Activity>
Please reproduce the entries below exactly, starting at the first line and ending with the line that holds "The target is".

|---|

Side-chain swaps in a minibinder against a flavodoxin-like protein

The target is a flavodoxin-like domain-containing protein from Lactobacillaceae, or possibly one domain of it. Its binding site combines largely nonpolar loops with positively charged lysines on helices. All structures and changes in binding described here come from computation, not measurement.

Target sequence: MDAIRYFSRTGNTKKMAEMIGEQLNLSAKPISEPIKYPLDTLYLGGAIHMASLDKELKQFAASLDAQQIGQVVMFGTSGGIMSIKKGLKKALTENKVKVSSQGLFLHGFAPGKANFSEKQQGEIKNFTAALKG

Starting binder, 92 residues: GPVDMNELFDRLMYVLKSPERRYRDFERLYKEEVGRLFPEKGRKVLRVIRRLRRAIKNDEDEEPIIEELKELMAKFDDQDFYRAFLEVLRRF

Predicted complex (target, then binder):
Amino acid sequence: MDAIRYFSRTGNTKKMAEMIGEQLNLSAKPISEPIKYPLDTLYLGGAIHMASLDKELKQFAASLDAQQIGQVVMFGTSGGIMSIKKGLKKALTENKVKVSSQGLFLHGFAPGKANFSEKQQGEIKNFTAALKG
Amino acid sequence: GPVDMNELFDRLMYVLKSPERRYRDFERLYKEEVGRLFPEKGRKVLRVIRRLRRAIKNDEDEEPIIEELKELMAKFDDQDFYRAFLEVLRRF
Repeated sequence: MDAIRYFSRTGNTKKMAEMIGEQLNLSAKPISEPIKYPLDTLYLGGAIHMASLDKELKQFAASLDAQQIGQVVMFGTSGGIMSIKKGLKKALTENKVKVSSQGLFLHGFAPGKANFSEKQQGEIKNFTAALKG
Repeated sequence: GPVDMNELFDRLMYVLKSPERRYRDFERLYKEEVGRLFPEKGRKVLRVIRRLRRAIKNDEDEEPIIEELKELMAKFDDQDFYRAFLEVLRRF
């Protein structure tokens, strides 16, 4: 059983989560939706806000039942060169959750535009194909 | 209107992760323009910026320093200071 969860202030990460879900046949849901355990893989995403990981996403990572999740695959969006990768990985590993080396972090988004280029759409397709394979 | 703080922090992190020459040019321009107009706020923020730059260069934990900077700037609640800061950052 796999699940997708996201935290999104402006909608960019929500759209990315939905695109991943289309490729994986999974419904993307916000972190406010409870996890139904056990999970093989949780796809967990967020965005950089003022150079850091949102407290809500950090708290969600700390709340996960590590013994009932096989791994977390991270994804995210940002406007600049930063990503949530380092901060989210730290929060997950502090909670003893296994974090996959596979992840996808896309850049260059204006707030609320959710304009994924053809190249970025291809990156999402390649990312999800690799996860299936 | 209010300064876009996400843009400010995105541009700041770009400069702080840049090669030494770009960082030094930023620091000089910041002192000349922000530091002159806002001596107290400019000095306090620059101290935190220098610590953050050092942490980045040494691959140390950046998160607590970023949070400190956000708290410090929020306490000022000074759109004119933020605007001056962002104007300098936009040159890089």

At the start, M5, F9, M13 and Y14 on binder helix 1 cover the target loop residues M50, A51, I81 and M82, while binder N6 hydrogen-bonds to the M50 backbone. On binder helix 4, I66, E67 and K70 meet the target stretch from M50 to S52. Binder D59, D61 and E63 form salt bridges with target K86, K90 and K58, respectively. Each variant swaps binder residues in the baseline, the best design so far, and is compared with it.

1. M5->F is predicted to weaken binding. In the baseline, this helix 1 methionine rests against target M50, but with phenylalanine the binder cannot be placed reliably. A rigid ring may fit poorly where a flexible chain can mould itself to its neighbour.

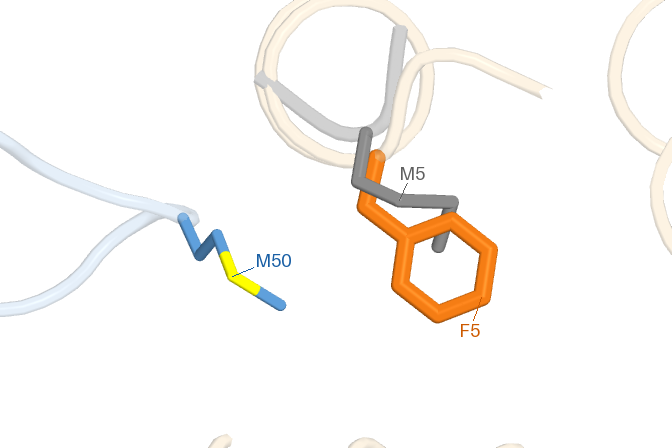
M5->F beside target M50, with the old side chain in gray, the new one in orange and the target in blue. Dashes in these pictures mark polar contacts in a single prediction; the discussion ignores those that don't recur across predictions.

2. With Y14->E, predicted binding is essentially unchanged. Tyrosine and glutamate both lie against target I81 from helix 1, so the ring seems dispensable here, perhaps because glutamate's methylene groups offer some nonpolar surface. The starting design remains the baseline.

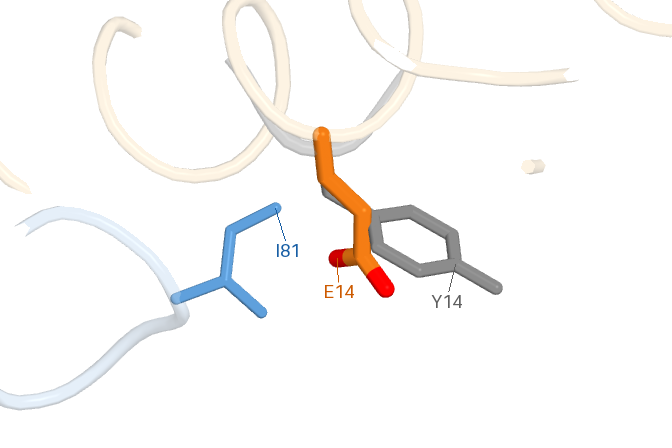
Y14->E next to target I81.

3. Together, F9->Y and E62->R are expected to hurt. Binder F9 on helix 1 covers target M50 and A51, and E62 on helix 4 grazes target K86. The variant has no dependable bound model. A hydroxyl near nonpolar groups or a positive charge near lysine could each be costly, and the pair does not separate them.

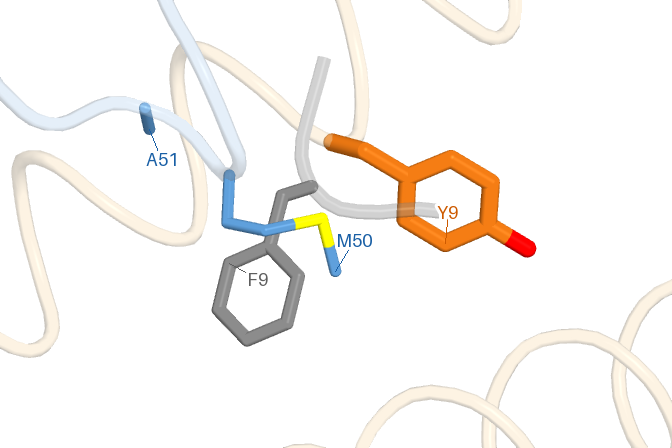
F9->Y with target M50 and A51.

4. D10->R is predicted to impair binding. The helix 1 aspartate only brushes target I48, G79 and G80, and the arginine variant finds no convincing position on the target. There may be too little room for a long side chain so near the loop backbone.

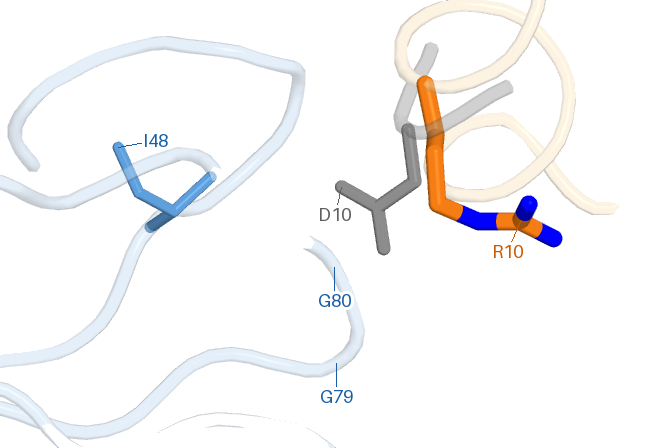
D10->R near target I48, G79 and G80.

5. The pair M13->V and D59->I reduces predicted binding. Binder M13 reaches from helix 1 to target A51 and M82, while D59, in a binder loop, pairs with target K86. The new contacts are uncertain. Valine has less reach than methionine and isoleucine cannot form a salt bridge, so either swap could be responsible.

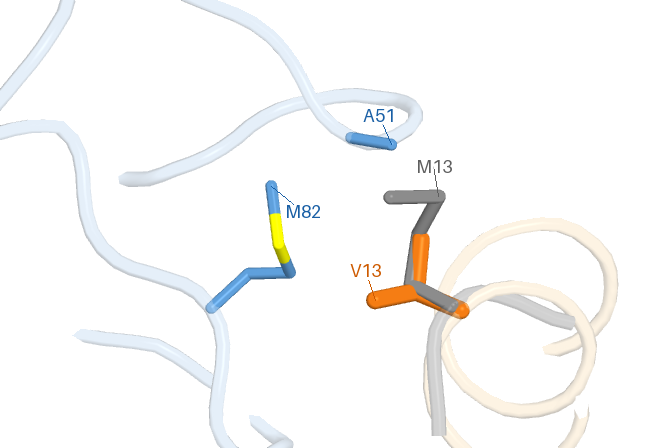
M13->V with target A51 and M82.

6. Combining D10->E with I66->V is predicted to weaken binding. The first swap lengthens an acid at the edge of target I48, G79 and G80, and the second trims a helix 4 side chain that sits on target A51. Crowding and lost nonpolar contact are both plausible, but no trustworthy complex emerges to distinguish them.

|---|

Expected answer>
Side-chain swaps in a minibinder against a flavodoxin-like protein

The target is a flavodoxin-like domain-containing protein from Lactobacillaceae, or possibly one domain of it. Its binding site combines largely nonpolar loops with positively charged lysines on helices. All structures and changes in binding described here come from computation, not measurement.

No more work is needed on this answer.